## EXERCISE GOAL
Start at the top and transcribe every record through the final line exactly.

## DATA FOR PROCESSING
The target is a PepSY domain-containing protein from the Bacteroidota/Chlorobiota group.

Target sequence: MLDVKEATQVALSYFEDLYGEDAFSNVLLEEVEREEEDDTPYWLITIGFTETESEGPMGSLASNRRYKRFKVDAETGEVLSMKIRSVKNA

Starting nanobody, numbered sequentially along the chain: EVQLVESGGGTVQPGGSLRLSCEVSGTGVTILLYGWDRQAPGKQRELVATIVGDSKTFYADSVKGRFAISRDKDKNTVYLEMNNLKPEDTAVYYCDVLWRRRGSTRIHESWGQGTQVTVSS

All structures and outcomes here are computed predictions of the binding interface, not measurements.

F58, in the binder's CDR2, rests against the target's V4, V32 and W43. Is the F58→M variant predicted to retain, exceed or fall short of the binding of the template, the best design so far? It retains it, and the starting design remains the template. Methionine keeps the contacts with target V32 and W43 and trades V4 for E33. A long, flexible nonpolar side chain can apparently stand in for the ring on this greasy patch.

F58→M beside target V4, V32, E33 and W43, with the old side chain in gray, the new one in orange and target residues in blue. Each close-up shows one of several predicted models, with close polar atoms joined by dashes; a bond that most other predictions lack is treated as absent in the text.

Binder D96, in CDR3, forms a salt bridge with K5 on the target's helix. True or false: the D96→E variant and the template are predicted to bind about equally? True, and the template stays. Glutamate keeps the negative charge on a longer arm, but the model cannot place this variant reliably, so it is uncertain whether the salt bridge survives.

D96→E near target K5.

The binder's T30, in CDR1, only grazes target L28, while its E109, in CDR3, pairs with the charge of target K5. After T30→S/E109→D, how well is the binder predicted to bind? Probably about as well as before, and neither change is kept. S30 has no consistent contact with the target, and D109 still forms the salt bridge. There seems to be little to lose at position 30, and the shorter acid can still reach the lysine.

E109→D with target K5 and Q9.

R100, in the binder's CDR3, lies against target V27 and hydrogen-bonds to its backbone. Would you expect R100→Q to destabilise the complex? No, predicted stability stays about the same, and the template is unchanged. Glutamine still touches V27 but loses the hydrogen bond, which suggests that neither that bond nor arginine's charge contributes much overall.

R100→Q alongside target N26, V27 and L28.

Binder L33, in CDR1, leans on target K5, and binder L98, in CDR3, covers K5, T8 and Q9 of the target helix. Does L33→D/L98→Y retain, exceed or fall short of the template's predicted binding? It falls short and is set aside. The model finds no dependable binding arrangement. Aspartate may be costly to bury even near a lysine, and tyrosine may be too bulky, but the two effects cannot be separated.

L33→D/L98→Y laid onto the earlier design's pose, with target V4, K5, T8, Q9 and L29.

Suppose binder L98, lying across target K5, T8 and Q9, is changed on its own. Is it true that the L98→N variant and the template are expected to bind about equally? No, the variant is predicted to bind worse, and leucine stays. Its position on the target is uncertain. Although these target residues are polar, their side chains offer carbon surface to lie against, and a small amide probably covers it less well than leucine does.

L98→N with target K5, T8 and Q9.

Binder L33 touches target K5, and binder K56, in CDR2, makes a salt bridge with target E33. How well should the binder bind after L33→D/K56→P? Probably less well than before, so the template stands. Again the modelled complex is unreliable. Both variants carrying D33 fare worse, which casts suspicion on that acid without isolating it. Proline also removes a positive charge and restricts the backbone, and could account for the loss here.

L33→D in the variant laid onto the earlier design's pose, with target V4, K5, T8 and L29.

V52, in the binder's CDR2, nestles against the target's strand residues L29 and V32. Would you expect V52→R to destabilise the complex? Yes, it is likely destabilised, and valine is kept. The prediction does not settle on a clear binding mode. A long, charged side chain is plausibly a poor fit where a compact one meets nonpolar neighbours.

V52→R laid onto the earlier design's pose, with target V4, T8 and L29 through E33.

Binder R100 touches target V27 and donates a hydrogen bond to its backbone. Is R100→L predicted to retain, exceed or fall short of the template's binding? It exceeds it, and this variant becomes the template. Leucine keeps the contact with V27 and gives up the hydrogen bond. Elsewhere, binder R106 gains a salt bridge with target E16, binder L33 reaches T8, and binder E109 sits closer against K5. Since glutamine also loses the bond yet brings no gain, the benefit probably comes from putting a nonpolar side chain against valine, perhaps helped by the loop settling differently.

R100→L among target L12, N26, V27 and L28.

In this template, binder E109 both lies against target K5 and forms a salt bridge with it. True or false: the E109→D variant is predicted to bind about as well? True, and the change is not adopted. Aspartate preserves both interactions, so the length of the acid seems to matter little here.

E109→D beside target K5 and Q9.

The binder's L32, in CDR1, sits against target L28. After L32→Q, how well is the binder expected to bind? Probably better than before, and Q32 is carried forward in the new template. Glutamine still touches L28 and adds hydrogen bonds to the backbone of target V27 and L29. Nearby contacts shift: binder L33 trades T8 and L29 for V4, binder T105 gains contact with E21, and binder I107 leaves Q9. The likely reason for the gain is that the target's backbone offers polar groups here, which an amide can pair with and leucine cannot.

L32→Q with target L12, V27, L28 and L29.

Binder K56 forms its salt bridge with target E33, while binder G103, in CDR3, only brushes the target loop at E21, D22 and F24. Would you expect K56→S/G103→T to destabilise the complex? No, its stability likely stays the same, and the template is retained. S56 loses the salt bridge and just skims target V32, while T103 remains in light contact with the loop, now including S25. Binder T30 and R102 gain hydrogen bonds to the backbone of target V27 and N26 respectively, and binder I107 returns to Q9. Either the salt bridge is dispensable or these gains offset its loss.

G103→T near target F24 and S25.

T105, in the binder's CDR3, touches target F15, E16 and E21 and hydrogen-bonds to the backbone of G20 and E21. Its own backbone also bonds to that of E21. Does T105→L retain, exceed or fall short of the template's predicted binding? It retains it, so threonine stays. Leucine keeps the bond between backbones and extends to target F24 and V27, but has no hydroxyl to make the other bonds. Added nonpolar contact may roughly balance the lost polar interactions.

## ANSWER BOX
The target is a PepSY domain-containing protein from the Bacteroidota/Chlorobiota group.

Target sequence: MLDVKEATQVALSYFEDLYGEDAFSNVLLEEVEREEEDDTPYWLITIGFTETESEGPMGSLASNRRYKRFKVDAETGEVLSMKIRSVKNA

Starting nanobody, numbered sequentially along the chain: EVQLVESGGGTVQPGGSLRLSCEVSGTGVTILLYGWDRQAPGKQRELVATIVGDSKTFYADSVKGRFAISRDKDKNTVYLEMNNLKPEDTAVYYCDVLWRRRGSTRIHESWGQGTQVTVSS

All structures and outcomes here are computed predictions of the binding interface, not measurements.

F58, in the binder's CDR2, rests against the target's V4, V32 and W43. Is the F58→M variant predicted to retain, exceed or fall short of the binding of the template, the best design so far? It retains it, and the starting design remains the template. Methionine keeps the contacts with target V32 and W43 and trades V4 for E33. A long, flexible nonpolar side chain can apparently stand in for the ring on this greasy patch.

F58→M beside target V4, V32, E33 and W43, with the old side chain in gray, the new one in orange and target residues in blue. Each close-up shows one of several predicted models, with close polar atoms joined by dashes; a bond that most other predictions lack is treated as absent in the text.

Binder D96, in CDR3, forms a salt bridge with K5 on the target's helix. True or false: the D96→E variant and the template are predicted to bind about equally? True, and the template stays. Glutamate keeps the negative charge on a longer arm, but the model cannot place this variant reliably, so it is uncertain whether the salt bridge survives.

D96→E near target K5.

The binder's T30, in CDR1, only grazes target L28, while its E109, in CDR3, pairs with the charge of target K5. After T30→S/E109→D, how well is the binder predicted to bind? Probably about as well as before, and neither change is kept. S30 has no consistent contact with the target, and D109 still forms the salt bridge. There seems to be little to lose at position 30, and the shorter acid can still reach the lysine.

E109→D with target K5 and Q9.

R100, in the binder's CDR3, lies against target V27 and hydrogen-bonds to its backbone. Would you expect R100→Q to destabilise the complex? No, predicted stability stays about the same, and the template is unchanged. Glutamine still touches V27 but loses the hydrogen bond, which suggests that neither that bond nor arginine's charge contributes much overall.

R100→Q alongside target N26, V27 and L28.

Binder L33, in CDR1, leans on target K5, and binder L98, in CDR3, covers K5, T8 and Q9 of the target helix. Does L33→D/L98→Y retain, exceed or fall short of the template's predicted binding? It falls short and is set aside. The model finds no dependable binding arrangement. Aspartate may be costly to bury even near a lysine, and tyrosine may be too bulky, but the two effects cannot be separated.

L33→D/L98→Y laid onto the earlier design's pose, with target V4, K5, T8, Q9 and L29.

Suppose binder L98, lying across target K5, T8 and Q9, is changed on its own. Is it true that the L98→N variant and the template are expected to bind about equally? No, the variant is predicted to bind worse, and leucine stays. Its position on the target is uncertain. Although these target residues are polar, their side chains offer carbon surface to lie against, and a small amide probably covers it less well than leucine does.

L98→N with target K5, T8 and Q9.

Binder L33 touches target K5, and binder K56, in CDR2, makes a salt bridge with target E33. How well should the binder bind after L33→D/K56→P? Probably less well than before, so the template stands. Again the modelled complex is unreliable. Both variants carrying D33 fare worse, which casts suspicion on that acid without isolating it. Proline also removes a positive charge and restricts the backbone, and could account for the loss here.

L33→D in the variant laid onto the earlier design's pose, with target V4, K5, T8 and L29.

V52, in the binder's CDR2, nestles against the target's strand residues L29 and V32. Would you expect V52→R to destabilise the complex? Yes, it is likely destabilised, and valine is kept. The prediction does not settle on a clear binding mode. A long, charged side chain is plausibly a poor fit where a compact one meets nonpolar neighbours.

V52→R laid onto the earlier design's pose, with target V4, T8 and L29 through E33.

Binder R100 touches target V27 and donates a hydrogen bond to its backbone. Is R100→L predicted to retain, exceed or fall short of the template's binding? It exceeds it, and this variant becomes the template. Leucine keeps the contact with V27 and gives up the hydrogen bond. Elsewhere, binder R106 gains a salt bridge with target E16, binder L33 reaches T8, and binder E109 sits closer against K5. Since glutamine also loses the bond yet brings no gain, the benefit probably comes from putting a nonpolar side chain against valine, perhaps helped by the loop settling differently.

R100→L among target L12, N26, V27 and L28.

In this template, binder E109 both lies against target K5 and forms a salt bridge with it. True or false: the E109→D variant is predicted to bind about as well? True, and the change is not adopted. Aspartate preserves both interactions, so the length of the acid seems to matter little here.

E109→D beside target K5 and Q9.

The binder's L32, in CDR1, sits against target L28. After L32→Q, how well is the binder expected to bind? Probably better than before, and Q32 is carried forward in the new template. Glutamine still touches L28 and adds hydrogen bonds to the backbone of target V27 and L29. Nearby contacts shift: binder L33 trades T8 and L29 for V4, binder T105 gains contact with E21, and binder I107 leaves Q9. The likely reason for the gain is that the target's backbone offers polar groups here, which an amide can pair with and leucine cannot.

L32→Q with target L12, V27, L28 and L29.

Binder K56 forms its salt bridge with target E33, while binder G103, in CDR3, only brushes the target loop at E21, D22 and F24. Would you expect K56→S/G103→T to destabilise the complex? No, its stability likely stays the same, and the template is retained. S56 loses the salt bridge and just skims target V32, while T103 remains in light contact with the loop, now including S25. Binder T30 and R102 gain hydrogen bonds to the backbone of target V27 and N26 respectively, and binder I107 returns to Q9. Either the salt bridge is dispensable or these gains offset its loss.

G103→T near target F24 and S25.

T105, in the binder's CDR3, touches target F15, E16 and E21 and hydrogen-bonds to the backbone of G20 and E21. Its own backbone also bonds to that of E21. Does T105→L retain, exceed or fall short of the template's predicted binding? It retains it, so threonine stays. Leucine keeps the bond between backbones and extends to target F24 and V27, but has no hydroxyl to make the other bonds. Added nonpolar contact may roughly balance the lost polar interactions.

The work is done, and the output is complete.